A recent (Dec 2020) paper from the Institute for New Economic Thinking, To Save the Economy, Save the People First, suggests that lockdowns, whilst difficult, may be the best of the options. A chart in the article (please visit the site) clearly shows how a wide range of countries have followed two primary strategies: suppression, or trading off deaths against the economy.
By and large, the former group (including Iceland) has done better in both respects. Meanwhile, countries that have by virtue of their approach sacrificed lives, have tended to end up with high mortality and economic costs. The single biggest and most consistent difference between the successful Asian countries and those Western countries that continue to struggle with COVID-19, is universal adoption of high-quality mask wearing (applying good practice) and strict adherence to social distancing measures. Implying that whilst painful, the subsequent economic recovery is faster and more even.
The uncomfortable reality is that the related infection, mortality and morbidity does not respond to political or conspiracy ideology, especially when it flies in the face of nature and reality. Those countries who resisted lockdowns and containment measures early in the wave of infections are not, in fact, avoiding lockdowns (i.e Sweden who is now tightening their lockdown rules). The data suggests so far that what they are really doing is guaranteeing that the inescapable lockdown will happen regardless, and will have to be more stringent, and for much longer, because they refused more moderate and focussed action earlier.
Inevitably the challenge for all of us has been the need for rapid comprehension of risk, and defence. The outcome has been varied, slow and in many cases highly traumatic. Ideology, Incoherence, Incompetence, Ignorance and Immunity (the 5 ‘I’s) have all played a part in the consequences to date.
What has become clearer to many, even those who traditionally see nutrition and health as an inconvenient noise, rather than the genuine anchor to personal and public health it is, have begun to change their perspectives. Vitamin D has found a number of international champions and more recently Vitamin C has found increased traction, as well as other nutrients as this Nutritional Therapy in Covid-19 management paper explores.

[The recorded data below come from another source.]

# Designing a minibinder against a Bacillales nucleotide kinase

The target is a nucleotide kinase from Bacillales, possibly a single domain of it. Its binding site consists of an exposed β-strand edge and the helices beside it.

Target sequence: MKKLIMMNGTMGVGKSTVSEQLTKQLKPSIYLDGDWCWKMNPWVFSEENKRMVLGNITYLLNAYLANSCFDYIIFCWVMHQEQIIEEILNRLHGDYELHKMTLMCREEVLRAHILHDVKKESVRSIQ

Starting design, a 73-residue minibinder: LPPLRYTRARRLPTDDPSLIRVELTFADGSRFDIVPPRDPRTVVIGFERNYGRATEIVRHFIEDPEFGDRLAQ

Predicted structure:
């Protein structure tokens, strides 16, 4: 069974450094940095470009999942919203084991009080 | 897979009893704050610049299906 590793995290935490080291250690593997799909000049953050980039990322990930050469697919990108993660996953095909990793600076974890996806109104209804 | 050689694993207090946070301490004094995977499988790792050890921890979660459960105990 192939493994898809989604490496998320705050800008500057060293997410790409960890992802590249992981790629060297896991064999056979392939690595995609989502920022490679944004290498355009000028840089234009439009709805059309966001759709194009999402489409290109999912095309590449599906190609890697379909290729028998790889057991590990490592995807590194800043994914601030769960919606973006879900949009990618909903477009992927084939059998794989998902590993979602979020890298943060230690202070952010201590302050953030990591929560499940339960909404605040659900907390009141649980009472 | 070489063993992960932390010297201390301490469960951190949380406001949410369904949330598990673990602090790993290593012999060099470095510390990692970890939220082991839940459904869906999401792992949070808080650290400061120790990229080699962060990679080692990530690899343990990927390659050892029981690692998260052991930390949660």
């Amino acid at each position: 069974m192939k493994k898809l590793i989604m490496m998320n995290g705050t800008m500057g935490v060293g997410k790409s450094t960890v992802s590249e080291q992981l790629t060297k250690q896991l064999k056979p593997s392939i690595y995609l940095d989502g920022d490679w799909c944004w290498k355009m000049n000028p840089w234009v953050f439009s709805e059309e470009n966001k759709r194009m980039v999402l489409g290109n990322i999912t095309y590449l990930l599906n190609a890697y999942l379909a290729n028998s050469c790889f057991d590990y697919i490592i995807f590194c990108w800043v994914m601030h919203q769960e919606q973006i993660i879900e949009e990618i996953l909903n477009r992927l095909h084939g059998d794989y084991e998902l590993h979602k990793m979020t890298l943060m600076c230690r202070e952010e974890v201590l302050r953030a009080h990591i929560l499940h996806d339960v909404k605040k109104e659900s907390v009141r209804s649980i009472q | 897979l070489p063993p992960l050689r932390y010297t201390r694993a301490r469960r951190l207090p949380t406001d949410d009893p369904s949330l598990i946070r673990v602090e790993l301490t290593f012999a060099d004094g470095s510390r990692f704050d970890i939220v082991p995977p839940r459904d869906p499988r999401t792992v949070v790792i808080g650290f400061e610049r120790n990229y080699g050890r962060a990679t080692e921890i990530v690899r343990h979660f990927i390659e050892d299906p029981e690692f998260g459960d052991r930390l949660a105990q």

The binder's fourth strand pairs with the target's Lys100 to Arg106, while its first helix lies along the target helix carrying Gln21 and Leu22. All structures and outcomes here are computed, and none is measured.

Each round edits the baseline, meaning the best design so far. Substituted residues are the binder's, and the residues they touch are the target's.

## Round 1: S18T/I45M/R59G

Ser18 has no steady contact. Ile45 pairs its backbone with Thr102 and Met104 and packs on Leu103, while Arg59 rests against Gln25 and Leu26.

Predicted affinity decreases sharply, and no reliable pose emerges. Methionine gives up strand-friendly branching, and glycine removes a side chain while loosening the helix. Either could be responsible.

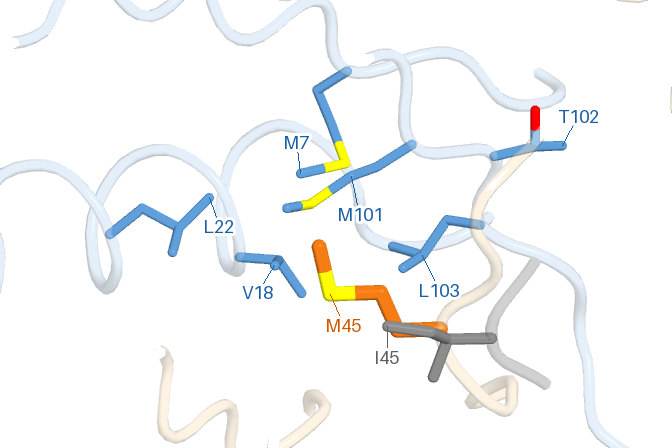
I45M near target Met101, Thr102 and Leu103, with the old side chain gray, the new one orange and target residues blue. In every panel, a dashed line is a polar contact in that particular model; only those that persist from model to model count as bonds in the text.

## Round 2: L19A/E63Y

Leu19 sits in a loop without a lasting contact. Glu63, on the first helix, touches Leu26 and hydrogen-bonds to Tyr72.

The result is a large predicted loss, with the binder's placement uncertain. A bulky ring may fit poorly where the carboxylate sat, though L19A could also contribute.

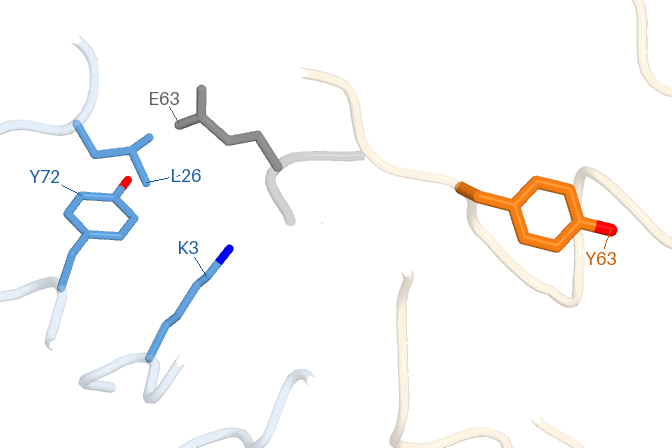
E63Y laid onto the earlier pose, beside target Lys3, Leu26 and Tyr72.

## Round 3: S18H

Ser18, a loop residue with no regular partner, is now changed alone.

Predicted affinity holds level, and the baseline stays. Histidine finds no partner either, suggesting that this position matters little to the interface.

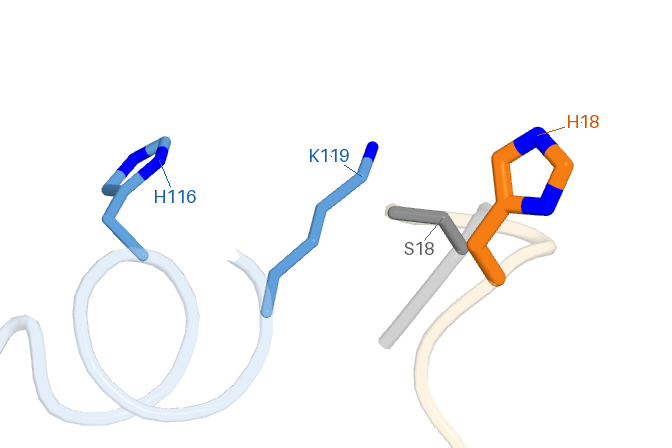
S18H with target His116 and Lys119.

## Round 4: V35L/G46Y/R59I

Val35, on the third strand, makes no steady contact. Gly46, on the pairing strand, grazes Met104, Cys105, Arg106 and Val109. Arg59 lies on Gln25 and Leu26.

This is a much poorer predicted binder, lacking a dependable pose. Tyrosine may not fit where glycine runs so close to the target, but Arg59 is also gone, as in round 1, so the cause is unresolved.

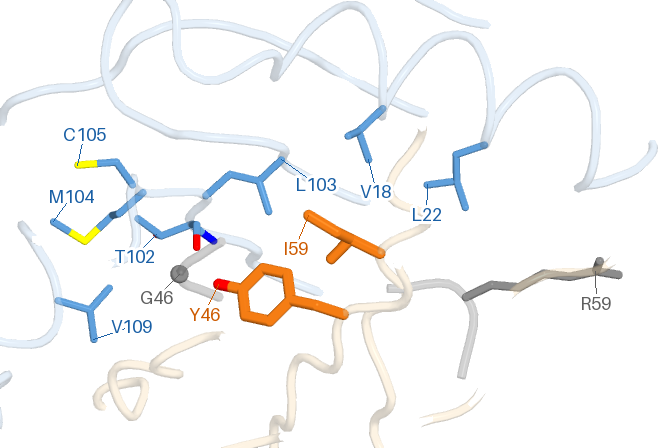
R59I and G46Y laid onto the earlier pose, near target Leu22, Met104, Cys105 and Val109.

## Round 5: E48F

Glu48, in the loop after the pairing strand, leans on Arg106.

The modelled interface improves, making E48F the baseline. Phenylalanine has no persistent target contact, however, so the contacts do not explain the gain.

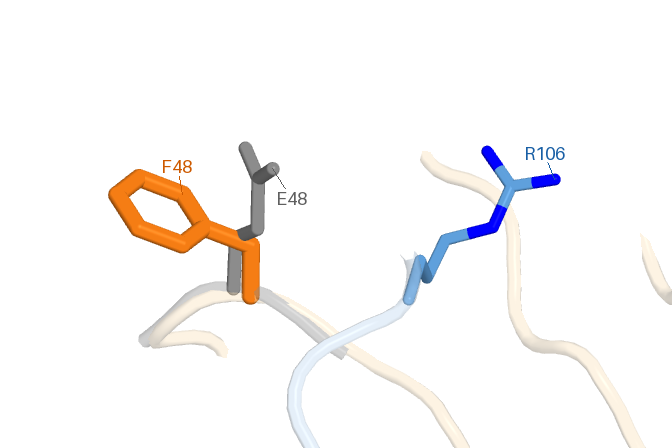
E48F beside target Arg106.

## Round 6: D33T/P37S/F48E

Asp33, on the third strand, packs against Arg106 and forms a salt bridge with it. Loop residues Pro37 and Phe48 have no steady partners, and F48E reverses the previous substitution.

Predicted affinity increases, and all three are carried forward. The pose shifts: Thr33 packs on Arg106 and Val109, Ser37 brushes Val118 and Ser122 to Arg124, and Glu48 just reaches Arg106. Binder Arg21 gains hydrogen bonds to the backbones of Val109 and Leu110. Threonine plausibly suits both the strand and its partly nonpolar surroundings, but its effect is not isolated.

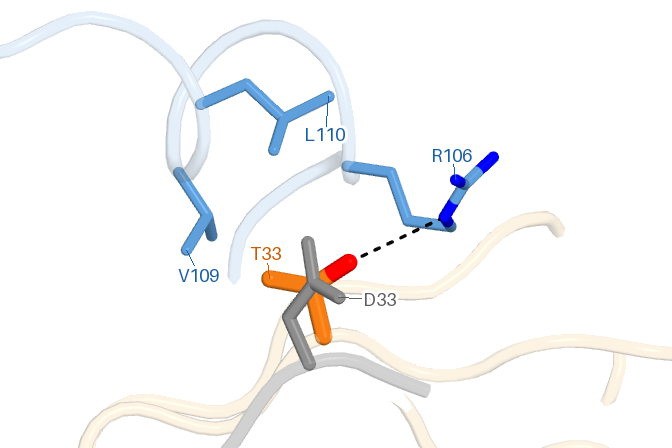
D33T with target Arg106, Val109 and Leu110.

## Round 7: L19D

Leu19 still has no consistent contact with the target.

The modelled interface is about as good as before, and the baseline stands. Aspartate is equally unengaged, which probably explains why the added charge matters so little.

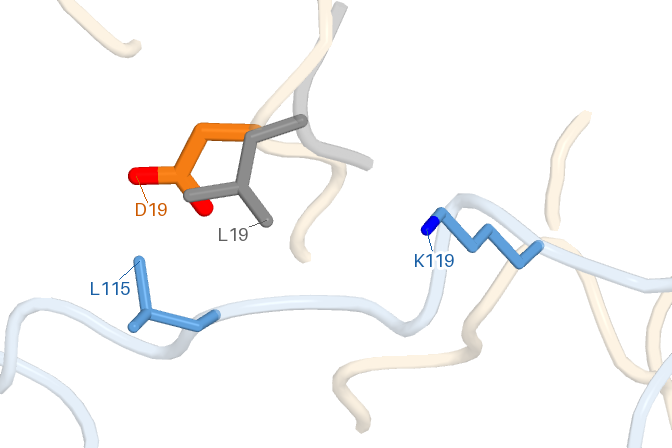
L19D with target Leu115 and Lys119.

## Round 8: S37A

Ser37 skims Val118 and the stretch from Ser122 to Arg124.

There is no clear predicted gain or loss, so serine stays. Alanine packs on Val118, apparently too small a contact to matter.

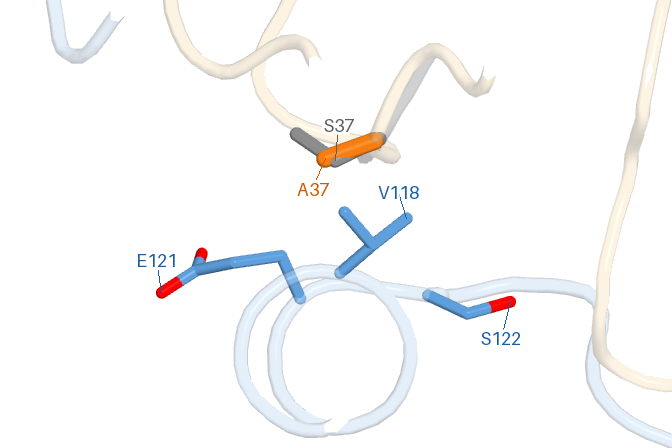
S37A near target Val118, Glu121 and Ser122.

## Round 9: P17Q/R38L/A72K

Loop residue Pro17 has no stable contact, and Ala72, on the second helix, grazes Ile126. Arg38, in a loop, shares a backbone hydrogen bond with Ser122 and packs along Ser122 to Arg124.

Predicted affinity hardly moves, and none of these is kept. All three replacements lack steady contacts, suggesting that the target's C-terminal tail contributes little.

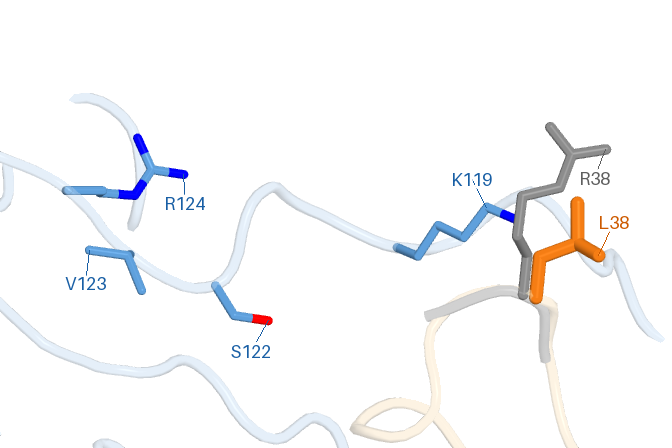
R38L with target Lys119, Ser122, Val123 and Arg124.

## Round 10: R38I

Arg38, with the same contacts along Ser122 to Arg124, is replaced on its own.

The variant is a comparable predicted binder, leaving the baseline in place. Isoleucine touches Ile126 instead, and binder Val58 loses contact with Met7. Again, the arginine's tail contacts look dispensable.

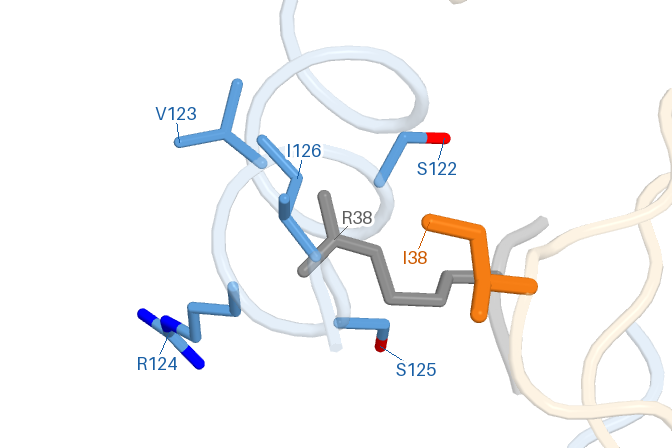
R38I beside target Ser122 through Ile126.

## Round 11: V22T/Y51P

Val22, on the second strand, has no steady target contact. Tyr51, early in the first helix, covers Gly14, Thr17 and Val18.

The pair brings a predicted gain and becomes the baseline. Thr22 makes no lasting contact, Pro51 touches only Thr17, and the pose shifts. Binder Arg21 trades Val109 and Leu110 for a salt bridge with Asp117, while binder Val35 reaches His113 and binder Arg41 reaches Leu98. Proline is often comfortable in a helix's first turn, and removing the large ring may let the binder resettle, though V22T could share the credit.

Genetic variations in risk and outcome, also made the news in Dec following a paper in Nature published on the 30th November 2020. However even the authors recognise that whilst interesting and valuable for further care and drug development, the genetic influence on risk is less than that from lifestyle diseases of diabetes (T2), obesity and the unchangeable ethnicity and age.
Is that whilst genes load the gun, lifestyle choices, of which nutrition is the most significant, pulls the trigger. Taking on the task of creating a more optimal lifestyle plan, ensuring adequate levels of the required nutrients, sleep, stress management and exercise are safe and secure attributes for individuals and society.
Planning for the next epidemic, as described in this 2018 video featuring the scientist who discovered Ebola, means understanding that ‘spillover’ events are going to occur, and that whilst governments can do their bit – national and local resilience is based on individual reduction of risk and community support. Looking for a Christmas book proposal, consider Dr Gregers’ updated ‘How to Survive a Pandemic.